Q. What are the security considerations business and technology leaders should factor when deploying/building agentic AI solutions. What are the challenges when it comes to agentic AI vis-à-vis ethical AI?
As agentic AI systems become more autonomous, making decisions, taking actions, and learning on the fly, the risks around security and ethics grow significantly. From a security perspective, agentic systems often rely on APIs to interact with external data and applications. These interfaces must be secured with robust access controls and authentication mechanisms to prevent unauthorised access or data leaks. The risk of adversarial attacks, where manipulated inputs mislead the AI, also increases, especially in high-stakes environments like finance or healthcare. Maintaining a strong security posture is crucial, from securing Active AI deployments to identifying Shadow AI within the organisation.
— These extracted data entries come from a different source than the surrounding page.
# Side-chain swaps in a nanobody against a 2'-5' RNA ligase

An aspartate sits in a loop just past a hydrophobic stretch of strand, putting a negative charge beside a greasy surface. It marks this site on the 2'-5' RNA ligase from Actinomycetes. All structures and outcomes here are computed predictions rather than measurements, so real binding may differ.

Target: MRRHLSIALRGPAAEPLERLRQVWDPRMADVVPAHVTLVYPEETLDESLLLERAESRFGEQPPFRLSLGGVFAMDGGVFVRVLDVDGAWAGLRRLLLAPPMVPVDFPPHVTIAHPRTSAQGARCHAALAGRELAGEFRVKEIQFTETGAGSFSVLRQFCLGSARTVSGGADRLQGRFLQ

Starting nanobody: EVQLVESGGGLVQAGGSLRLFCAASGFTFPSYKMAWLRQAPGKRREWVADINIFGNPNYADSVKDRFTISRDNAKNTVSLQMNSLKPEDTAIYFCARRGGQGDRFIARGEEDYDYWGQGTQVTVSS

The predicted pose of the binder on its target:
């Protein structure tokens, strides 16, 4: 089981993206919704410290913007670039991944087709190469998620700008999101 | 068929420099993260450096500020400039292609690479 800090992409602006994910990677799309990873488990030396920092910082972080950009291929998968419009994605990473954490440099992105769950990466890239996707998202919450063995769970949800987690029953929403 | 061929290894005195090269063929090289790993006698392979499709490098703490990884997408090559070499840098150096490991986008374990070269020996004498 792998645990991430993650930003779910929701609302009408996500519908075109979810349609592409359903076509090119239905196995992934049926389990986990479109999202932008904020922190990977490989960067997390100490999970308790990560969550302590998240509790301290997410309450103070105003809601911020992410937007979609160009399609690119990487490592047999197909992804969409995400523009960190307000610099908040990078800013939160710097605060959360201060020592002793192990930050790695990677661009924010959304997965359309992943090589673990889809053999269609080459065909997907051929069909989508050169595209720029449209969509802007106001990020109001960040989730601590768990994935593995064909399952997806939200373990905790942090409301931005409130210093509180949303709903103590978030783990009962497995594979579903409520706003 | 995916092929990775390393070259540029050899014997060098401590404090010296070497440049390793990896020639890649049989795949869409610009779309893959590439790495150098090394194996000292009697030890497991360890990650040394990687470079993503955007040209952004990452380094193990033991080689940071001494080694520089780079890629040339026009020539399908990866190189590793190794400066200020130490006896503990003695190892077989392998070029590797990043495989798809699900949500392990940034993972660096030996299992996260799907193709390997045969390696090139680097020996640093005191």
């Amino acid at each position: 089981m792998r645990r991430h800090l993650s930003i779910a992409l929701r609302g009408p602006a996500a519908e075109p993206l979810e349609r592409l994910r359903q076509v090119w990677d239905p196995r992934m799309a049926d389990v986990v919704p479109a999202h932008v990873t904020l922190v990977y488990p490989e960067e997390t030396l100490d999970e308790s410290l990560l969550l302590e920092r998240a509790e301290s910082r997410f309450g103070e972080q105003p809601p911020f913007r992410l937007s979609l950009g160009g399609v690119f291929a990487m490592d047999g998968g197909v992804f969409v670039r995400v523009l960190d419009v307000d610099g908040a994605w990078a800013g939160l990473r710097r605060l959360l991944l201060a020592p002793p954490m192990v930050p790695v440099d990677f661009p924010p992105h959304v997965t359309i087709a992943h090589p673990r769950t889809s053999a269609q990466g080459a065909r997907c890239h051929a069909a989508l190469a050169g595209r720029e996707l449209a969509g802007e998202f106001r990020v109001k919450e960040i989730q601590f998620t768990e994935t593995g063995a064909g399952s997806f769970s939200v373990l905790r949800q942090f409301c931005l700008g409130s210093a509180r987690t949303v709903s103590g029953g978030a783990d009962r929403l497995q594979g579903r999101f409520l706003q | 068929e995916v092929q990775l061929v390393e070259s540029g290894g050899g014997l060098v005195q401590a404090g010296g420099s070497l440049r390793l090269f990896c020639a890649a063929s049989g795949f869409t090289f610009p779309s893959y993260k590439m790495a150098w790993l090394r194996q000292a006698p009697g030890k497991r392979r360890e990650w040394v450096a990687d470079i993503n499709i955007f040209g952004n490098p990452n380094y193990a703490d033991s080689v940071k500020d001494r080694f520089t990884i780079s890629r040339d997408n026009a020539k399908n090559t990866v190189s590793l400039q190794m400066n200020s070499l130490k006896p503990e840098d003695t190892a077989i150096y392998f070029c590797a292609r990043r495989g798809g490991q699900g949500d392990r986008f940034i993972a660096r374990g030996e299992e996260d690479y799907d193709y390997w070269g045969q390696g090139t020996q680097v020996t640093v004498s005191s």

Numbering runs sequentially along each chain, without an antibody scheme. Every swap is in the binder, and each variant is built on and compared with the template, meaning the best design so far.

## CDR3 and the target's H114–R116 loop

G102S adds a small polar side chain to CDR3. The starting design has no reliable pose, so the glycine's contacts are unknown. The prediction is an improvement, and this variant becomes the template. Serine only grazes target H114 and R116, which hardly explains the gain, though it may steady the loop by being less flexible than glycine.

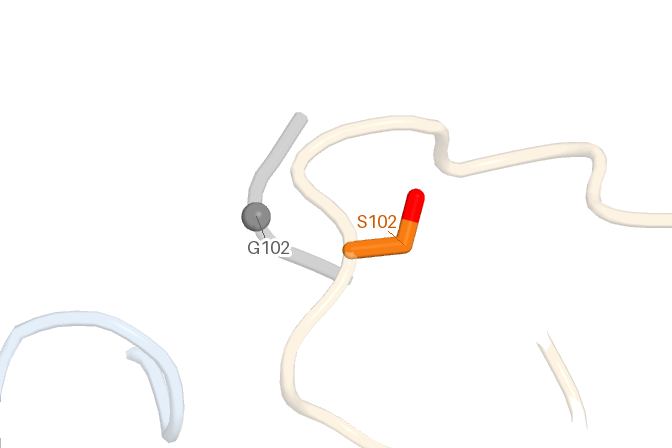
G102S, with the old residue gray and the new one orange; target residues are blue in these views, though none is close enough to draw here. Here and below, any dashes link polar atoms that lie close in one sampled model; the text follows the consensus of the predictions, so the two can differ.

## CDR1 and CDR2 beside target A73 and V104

On the ethical front, agentic AI brings new complexity. Unlike rule-based systems, agents make decisions through opaque machine learning processes, often without human oversight. This makes it difficult to ensure transparency, explainability, and fairness. For example, if a customer service agent adapts to negative interactions, it could begin responding with unintended tone or bias. Similarly, if an agent prioritises efficiency, it might overlook fairness or privacy considerations.
IBM is addressing these challenges: (a) by enabling AI sandboxing to simulate agent behavior in controlled environments before real-world deployment, (b) introducing AI systems called governance agents, that oversee and moderate other agents in production, (c)stress testing agents under edge-case scenarios to identify ethical blind spots, and (d) incorporating specialised metrics like context relevance, answer similarity, and faithfulness into watsonx.governance to ensure responsible performance.
Q. What does the future of AI look like with the rise of agentic systems?
We believe that agentic systems are key to unlocking real, scalable impact across enterprises in the near future. Hence, we are building the foundation for this future, combining generative AI with automation, real-time data integration, and enterprise-grade governance. Our focus is not just on what agents can do, but how they do it, ethically, securely, and transparently. It shifts the narrative from one-off use cases to continuous, outcome-driven automation, designed for scale, efficiency, and long-term value. This is where AI starts becoming truly useful in the enterprise, context-aware, always learning, and capable of driving business outcomes.